What does 3D printing contribute to the radiological image?

José Luis Martín, head of the Radiodiagnosis Service at the San Cecilio University Hospital in Granada.

radiologist Jose Luis Martinhead of the Radiodiagnosis Service of the San Cecilio University Hospital of Granada, is clear and concise: “Collaboration between engineers and radiologists in 3D printing improves health”. This has been stated in the X Global Meeting of Hospital Engineeringorganized by Medical Writing. Likewise, Martín added that this relationship between the two professionals “is already a reality”.

The specialist explained during his presentation at the table ‘Management of Medical Technology with an Impact on Health‘ the importance of 3D printing in the health of patients. In this sense and to put a bit of context, Martín has underlined that “the evolution of the image in Radiology goes from the motherboard, the computed tomography (CT), to the virtual models that are made in the teams of the different Services. However, the step that really adds value to the radiological image is to have these models in plastic, so that the surgeon can touch and manipulate it“.

“Having plastic models gives added value to the radiological image”

Some models or prototypes of additive manufacturing that, according to Martín, “began to be made by laboratory engineers”. In this sense, the radiologist added that “the 3D imaging has taken an exponential leap since engineers have joined radiologists. All this is included in the same objective that all professionals have: “Improving the patient’s health”.

The process and clinical applications of 3D printing

The entire 3D printing process is carried out in the Radiology Services and this is so because “the key factor in 3d print is the image”, pointed out Martín. In this regard he added that “the images are found in a formato Dicom (Digital Imaging and Communication On Medicine)which is how the communication of images in Medicine is produced”. However, with this format a main problem arises and that is that “the 3D printer does not accept Dicom images, it only accepts other types of formats” which, according to Martín, are the following:

  • STL format (Standar Tessellation Language): This standard tessellation language defines surfaces as a collection of triangles, called facets, that are put together like a puzzle, and the more triangles you get, the more precision you get.
  • AMF format (Additive Manufacturing File Format) that is designed to overcome the limitations of the STL and allows features such as surface texture, color, and material properties to be incorporated into each part.

Likewise, Martín has also expressed during his speech all the process that is carried out for 3D printing. It begins with “the obtaining the imagecontinue with the segmentation (not everything is printed, only what is needed), continue with the step of change dicom format to stl and finally the Print of the model“. Regarding the first step of obtaining the image, Martín explained that “high resolution images neededpreferably collected through CT, since they have high contrast, high spatial resolution and minimize the effect of partial volume”.
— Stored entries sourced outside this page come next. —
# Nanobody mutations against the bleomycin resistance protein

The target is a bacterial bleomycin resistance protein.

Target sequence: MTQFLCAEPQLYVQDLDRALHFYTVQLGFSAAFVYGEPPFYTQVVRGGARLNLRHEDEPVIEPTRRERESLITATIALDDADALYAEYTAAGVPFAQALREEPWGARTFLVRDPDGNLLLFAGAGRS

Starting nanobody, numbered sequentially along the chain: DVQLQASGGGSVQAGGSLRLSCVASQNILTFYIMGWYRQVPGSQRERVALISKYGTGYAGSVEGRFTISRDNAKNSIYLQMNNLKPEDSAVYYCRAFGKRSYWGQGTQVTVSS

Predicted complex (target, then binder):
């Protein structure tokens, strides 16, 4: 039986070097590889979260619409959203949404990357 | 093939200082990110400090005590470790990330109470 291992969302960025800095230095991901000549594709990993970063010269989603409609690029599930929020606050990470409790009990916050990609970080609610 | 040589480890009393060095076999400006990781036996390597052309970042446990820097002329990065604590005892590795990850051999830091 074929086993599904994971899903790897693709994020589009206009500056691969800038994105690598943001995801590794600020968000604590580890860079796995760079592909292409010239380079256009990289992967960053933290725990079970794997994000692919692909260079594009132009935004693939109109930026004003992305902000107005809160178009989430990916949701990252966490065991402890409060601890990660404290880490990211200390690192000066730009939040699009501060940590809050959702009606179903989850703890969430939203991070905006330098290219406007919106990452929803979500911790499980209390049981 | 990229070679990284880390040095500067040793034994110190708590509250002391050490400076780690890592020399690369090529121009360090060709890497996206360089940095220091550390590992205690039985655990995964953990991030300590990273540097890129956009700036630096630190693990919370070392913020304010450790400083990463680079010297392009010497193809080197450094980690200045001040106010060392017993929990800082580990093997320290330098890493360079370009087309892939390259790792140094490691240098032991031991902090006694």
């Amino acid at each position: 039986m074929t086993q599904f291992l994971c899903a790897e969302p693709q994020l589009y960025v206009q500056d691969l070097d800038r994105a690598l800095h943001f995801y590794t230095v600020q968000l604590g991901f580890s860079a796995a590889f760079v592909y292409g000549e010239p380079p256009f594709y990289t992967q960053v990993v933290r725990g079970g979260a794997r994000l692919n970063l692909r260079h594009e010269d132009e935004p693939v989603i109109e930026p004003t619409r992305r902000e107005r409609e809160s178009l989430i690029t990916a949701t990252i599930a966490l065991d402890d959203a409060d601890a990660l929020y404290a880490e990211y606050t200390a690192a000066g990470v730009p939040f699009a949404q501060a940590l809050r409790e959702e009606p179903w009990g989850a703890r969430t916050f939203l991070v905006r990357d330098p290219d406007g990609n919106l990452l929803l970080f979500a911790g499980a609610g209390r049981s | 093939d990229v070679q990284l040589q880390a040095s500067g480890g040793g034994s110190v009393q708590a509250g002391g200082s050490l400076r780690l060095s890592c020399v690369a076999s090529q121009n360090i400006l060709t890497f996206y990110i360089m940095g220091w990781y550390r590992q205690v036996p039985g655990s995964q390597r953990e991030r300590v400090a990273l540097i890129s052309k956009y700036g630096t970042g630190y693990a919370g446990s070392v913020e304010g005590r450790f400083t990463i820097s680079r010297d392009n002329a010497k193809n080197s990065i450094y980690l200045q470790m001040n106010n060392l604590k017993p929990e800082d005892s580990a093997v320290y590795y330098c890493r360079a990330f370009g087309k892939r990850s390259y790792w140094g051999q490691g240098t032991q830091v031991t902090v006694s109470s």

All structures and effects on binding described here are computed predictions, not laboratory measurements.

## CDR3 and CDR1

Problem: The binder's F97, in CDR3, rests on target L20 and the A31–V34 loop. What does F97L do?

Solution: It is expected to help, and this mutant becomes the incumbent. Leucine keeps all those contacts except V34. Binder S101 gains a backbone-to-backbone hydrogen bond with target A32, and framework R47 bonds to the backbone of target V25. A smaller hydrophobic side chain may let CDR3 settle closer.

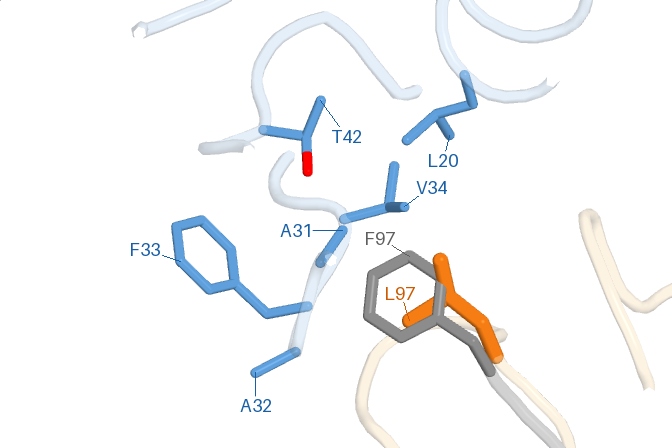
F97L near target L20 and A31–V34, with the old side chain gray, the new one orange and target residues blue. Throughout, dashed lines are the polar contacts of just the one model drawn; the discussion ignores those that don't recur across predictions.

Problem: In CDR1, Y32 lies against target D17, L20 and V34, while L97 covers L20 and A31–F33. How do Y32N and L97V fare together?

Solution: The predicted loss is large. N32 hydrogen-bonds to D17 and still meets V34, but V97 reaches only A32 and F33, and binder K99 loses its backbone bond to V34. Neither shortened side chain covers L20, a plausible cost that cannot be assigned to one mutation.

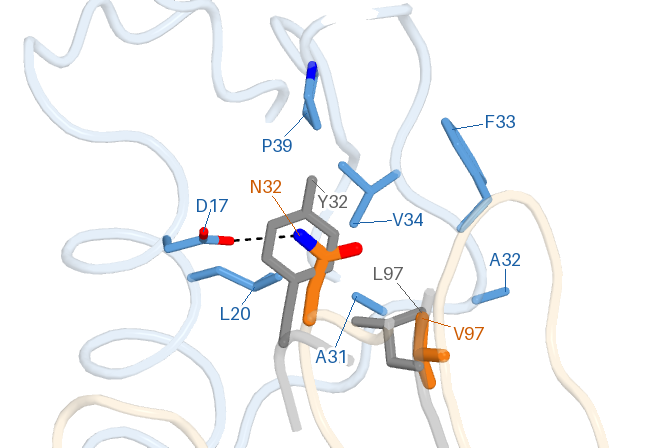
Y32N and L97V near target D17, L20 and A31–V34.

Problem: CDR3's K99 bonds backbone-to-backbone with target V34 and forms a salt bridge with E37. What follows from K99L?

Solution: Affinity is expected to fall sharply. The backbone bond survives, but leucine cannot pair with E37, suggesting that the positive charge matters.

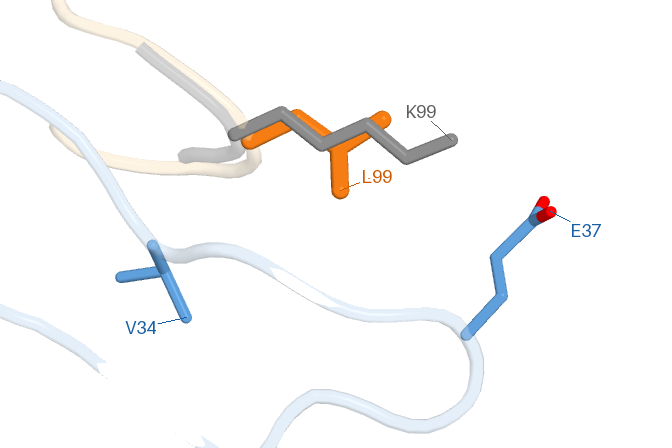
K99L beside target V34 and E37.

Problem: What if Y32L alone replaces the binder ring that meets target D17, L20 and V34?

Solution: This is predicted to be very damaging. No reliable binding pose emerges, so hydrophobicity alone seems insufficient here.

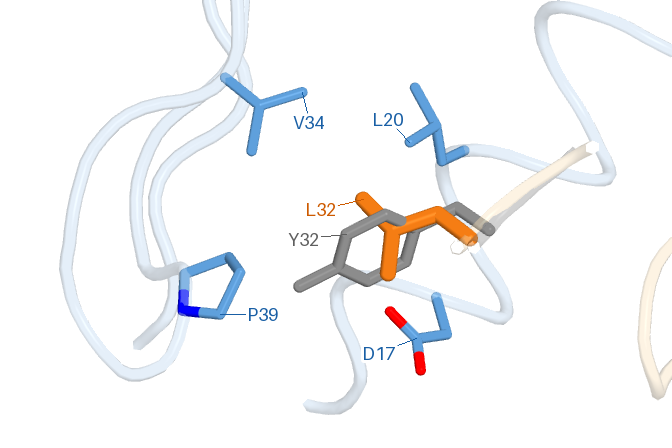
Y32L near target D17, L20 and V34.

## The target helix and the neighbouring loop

The symbiosis between doctors and engineers

The radiologist has specified that, when carrying out all these tasks, it is necessary to talk about “the symbiosis of doctors and engineers“. To carry out the four steps mentioned above, Martín has expressed that “the first part of obtaining the images is done by the X-ray technicians. Subsequently, they are reviewed by the radiologist who is the one who performs the segmentation, that is, ‘draws’ which part can be printed, since not everything is printed. And, in the third step of change dicom format to stl it is carried out by the engineers with the medical team, and from there, the last one is carried out, which would be the 3d print“.

“Teamwork creates the almost perfect symbiosis between doctors and engineers. A real symbiosis, nothing futuristic”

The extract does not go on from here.